(Data extracted from a collection)
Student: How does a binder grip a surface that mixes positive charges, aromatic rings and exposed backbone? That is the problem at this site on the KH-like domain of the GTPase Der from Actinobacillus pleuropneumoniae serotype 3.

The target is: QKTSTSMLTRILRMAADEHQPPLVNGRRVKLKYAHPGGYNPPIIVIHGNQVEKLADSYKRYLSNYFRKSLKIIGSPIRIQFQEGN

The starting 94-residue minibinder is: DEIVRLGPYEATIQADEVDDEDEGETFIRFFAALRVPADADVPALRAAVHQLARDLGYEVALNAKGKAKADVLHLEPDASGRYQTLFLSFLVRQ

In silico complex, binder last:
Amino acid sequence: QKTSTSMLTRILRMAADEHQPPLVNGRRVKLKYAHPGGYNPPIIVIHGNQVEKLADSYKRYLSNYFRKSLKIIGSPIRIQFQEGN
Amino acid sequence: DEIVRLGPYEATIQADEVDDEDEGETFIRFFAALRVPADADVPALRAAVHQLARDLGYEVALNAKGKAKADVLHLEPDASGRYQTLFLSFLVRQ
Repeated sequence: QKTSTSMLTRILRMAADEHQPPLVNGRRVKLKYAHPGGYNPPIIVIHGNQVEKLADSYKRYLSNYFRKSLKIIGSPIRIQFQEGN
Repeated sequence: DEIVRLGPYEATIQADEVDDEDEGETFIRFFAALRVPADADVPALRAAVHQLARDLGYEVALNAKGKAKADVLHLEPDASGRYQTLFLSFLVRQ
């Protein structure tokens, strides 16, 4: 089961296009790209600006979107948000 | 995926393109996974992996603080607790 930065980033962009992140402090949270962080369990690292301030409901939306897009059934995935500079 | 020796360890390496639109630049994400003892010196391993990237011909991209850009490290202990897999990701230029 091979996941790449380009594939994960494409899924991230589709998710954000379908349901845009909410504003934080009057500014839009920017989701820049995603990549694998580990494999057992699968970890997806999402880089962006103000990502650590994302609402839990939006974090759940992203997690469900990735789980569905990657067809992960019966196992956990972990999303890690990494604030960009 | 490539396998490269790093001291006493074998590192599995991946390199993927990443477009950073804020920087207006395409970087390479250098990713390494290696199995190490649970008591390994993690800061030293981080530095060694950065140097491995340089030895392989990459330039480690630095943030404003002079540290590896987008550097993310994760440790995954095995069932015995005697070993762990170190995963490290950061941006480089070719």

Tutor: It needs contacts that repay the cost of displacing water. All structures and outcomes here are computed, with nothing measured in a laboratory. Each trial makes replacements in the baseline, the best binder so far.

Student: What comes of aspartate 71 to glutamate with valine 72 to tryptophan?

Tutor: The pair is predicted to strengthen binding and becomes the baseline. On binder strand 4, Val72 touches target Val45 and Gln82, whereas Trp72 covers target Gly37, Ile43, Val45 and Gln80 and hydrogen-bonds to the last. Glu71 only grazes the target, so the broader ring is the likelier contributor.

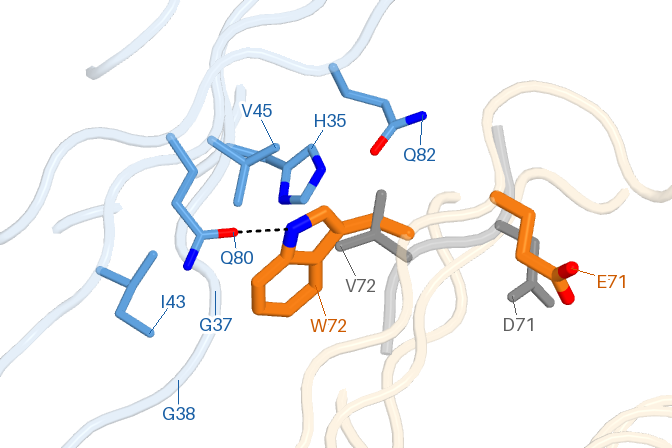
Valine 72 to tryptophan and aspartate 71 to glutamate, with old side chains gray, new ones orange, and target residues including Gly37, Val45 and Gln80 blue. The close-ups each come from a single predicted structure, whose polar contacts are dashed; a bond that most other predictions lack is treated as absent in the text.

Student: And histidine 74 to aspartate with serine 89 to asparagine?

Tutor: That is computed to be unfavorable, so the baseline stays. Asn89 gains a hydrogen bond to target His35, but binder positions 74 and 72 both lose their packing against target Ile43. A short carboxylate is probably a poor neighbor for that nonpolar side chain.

* * *

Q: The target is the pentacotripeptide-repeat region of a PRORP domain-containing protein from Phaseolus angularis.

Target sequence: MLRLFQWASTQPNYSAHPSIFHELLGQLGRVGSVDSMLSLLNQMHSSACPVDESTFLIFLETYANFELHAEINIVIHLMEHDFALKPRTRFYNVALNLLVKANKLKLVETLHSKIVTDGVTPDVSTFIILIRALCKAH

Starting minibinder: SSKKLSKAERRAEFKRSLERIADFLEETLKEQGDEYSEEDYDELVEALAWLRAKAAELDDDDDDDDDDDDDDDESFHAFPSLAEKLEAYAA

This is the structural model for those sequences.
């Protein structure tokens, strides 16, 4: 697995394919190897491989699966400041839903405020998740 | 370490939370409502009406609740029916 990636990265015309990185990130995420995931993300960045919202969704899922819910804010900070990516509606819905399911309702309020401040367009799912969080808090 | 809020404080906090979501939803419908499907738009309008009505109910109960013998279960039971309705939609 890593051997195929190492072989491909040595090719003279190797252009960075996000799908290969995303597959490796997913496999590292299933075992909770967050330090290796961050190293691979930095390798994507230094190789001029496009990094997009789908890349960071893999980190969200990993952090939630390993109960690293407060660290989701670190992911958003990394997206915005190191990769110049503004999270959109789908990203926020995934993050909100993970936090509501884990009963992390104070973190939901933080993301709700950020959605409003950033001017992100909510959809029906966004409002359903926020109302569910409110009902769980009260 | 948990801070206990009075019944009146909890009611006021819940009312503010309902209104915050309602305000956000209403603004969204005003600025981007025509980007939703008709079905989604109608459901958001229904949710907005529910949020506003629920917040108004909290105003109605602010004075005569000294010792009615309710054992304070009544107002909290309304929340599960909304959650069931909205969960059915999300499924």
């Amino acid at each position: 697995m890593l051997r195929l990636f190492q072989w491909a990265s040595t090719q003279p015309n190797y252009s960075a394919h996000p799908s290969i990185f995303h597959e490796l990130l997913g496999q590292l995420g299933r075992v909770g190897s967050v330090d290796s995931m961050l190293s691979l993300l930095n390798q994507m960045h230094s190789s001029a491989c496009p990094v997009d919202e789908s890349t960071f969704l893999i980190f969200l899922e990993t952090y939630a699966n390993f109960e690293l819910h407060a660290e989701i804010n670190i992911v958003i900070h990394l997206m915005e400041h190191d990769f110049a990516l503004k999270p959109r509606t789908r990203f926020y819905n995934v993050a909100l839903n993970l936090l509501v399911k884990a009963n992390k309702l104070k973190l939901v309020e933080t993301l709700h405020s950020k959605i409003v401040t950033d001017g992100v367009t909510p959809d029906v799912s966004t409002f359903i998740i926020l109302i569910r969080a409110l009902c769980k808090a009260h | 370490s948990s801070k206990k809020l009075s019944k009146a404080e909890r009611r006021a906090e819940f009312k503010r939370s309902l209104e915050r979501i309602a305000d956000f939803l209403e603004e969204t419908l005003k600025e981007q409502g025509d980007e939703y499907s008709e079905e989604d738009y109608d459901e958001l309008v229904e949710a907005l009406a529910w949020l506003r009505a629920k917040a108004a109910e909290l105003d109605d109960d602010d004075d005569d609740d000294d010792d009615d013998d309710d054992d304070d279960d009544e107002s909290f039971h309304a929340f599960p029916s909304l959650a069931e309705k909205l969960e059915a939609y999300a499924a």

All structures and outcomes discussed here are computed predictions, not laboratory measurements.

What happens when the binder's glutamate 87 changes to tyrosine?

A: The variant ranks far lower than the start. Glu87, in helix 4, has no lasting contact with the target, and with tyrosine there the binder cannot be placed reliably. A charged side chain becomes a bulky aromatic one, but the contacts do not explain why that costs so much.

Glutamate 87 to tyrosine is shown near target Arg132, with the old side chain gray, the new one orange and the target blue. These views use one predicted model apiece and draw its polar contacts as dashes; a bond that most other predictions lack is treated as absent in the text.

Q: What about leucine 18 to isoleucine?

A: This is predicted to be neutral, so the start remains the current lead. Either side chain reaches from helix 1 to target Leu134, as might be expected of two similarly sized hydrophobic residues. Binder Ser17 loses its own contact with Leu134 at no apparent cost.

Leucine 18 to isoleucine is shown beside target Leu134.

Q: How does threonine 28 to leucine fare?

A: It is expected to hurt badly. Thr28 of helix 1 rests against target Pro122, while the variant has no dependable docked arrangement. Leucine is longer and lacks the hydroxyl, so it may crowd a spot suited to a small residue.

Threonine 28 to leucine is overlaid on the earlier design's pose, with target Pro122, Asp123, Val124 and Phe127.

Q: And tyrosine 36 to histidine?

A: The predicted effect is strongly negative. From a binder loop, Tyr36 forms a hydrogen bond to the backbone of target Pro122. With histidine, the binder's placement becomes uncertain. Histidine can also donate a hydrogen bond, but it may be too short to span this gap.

---

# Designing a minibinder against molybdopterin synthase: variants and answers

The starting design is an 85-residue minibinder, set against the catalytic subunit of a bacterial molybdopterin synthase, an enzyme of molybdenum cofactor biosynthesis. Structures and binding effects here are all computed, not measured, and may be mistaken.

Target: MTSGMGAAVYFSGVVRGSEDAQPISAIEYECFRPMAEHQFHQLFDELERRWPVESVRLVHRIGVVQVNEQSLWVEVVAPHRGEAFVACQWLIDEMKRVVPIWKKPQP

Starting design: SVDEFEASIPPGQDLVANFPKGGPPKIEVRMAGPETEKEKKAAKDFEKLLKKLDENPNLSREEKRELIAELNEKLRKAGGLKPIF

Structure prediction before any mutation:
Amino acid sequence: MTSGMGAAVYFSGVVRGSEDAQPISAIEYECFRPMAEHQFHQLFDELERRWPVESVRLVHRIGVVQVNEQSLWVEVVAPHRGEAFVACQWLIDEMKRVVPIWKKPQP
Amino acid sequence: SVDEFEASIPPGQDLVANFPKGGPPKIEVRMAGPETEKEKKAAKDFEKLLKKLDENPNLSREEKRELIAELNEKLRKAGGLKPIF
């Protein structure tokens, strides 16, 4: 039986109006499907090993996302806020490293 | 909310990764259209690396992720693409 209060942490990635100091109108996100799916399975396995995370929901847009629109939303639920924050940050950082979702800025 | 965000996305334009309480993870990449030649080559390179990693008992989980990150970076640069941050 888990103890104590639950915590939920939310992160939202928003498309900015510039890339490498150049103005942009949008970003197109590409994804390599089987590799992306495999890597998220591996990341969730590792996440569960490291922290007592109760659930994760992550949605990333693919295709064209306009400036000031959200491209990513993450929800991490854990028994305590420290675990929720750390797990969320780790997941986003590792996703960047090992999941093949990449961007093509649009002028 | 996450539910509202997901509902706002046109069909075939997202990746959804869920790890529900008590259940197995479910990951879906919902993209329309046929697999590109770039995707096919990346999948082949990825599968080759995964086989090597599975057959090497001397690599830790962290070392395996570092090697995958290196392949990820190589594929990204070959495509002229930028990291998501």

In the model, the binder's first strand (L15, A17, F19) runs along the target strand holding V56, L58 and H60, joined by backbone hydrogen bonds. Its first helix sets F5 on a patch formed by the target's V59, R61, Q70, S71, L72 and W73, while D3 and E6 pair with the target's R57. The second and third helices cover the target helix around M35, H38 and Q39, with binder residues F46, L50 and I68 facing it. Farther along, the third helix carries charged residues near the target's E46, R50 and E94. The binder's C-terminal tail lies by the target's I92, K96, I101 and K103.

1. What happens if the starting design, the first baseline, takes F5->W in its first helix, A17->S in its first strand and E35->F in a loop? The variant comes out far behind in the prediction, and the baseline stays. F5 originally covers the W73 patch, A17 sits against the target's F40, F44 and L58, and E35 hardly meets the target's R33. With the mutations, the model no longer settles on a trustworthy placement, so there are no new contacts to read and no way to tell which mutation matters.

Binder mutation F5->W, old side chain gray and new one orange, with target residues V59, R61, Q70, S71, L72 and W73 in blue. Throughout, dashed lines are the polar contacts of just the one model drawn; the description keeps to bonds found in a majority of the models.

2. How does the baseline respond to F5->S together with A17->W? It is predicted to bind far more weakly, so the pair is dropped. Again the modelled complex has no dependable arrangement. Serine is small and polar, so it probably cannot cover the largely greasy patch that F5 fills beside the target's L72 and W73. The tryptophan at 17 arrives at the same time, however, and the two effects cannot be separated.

● DIRECTIONS
Give again exactly, and only, the lines above starting at the one with "1. What happens" and ending at the one with "Binder mutation F5->W, old".

● WRITTEN ANSWER
1. What happens if the starting design, the first baseline, takes F5->W in its first helix, A17->S in its first strand and E35->F in a loop? The variant comes out far behind in the prediction, and the baseline stays. F5 originally covers the W73 patch, A17 sits against the target's F40, F44 and L58, and E35 hardly meets the target's R33. With the mutations, the model no longer settles on a trustworthy placement, so there are no new contacts to read and no way to tell which mutation matters.

Binder mutation F5->W, old side chain gray and new one orange, with target residues V59, R61, Q70, S71, L72 and W73 in blue. Throughout, dashed lines are the polar contacts of just the one model drawn; the description keeps to bonds found in a majority of the models.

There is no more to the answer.